Items from a dataset:
BEGIN

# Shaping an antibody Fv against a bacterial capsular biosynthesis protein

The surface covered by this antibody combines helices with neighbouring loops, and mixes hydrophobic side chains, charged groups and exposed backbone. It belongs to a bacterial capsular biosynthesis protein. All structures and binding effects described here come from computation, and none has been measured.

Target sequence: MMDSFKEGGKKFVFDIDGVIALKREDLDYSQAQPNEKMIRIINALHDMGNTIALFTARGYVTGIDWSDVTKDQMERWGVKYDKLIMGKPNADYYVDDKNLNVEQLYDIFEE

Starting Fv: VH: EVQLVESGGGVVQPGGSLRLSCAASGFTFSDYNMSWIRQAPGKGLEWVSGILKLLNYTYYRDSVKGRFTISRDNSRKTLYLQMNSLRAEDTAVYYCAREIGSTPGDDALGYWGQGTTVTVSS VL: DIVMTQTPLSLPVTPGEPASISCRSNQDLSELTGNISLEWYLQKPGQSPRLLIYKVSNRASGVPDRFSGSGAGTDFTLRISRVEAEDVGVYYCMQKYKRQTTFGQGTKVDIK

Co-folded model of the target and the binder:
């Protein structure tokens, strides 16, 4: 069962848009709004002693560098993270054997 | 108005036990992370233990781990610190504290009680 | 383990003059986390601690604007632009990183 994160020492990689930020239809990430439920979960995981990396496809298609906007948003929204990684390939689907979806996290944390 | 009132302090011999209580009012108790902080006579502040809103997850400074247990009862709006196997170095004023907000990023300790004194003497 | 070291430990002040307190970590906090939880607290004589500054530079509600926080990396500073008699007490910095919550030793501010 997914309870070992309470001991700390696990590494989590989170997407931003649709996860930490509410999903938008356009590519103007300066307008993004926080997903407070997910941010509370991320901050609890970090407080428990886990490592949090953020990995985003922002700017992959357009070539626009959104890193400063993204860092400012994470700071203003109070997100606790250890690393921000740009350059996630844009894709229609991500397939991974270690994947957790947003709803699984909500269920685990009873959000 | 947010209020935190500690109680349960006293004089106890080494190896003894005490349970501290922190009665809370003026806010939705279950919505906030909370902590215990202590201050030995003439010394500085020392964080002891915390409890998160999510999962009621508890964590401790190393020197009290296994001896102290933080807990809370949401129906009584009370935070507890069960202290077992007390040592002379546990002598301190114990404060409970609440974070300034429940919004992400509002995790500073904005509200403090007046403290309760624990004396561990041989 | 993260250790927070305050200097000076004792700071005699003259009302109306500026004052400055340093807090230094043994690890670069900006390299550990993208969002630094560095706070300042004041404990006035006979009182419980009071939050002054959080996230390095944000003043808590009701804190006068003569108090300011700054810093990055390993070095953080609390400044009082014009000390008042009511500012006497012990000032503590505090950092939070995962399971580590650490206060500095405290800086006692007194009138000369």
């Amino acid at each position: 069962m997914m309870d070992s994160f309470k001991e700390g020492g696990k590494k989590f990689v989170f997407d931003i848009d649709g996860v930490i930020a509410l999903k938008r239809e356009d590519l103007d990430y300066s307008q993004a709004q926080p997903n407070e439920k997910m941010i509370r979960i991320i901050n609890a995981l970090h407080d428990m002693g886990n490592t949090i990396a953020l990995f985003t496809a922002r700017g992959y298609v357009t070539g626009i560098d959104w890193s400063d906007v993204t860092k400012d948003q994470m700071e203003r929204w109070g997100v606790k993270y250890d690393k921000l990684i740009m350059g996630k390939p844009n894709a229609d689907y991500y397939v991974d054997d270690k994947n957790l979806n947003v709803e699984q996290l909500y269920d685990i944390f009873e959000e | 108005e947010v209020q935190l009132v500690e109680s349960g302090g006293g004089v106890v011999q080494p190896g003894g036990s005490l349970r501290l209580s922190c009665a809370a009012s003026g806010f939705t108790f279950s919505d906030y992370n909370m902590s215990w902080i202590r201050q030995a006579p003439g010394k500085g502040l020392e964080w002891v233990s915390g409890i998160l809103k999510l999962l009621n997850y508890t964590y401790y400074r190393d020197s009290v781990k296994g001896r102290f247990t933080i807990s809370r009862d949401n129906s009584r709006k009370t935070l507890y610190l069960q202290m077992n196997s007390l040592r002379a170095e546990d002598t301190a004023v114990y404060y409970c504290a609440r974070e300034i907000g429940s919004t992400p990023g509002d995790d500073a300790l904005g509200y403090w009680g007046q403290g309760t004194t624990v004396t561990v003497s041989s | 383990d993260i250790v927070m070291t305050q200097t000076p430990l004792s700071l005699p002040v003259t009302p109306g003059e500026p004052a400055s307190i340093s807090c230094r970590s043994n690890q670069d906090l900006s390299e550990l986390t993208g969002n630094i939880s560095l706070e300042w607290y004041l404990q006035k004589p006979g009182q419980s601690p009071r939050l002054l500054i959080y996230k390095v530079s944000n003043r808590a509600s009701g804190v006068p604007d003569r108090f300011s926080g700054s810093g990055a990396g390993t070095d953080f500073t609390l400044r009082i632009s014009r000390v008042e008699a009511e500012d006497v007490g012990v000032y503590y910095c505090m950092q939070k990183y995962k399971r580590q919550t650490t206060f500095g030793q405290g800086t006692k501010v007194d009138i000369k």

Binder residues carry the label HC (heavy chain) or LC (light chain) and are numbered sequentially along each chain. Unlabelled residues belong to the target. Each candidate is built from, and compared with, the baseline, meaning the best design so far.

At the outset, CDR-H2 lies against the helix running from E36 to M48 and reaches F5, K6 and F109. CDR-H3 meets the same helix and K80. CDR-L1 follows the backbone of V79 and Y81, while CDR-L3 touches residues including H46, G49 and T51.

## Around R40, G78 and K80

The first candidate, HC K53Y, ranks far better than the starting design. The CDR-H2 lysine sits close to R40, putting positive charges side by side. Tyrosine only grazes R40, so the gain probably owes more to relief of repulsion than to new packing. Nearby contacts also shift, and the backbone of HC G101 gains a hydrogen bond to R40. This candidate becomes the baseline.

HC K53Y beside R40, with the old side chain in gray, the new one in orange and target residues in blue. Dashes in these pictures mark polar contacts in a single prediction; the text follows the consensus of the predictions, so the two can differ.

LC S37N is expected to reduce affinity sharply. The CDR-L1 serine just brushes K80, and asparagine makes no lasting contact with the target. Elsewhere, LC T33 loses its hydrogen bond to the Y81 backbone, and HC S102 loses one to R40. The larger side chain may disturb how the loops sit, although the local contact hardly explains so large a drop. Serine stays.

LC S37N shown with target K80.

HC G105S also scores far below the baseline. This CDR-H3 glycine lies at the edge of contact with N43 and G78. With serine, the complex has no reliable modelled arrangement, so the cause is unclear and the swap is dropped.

END

_Brief_
Only certain lines are wanted. Please return exactly those from the top of the data through the line with "The surface covered".

_Reply to the exercise_
# Shaping an antibody Fv against a bacterial capsular biosynthesis protein

The surface covered by this antibody combines helices with neighbouring loops, and mixes hydrophobic side chains, charged groups and exposed backbone. It belongs to a bacterial capsular biosynthesis protein. All structures and binding effects described here come from computation, and none has been measured.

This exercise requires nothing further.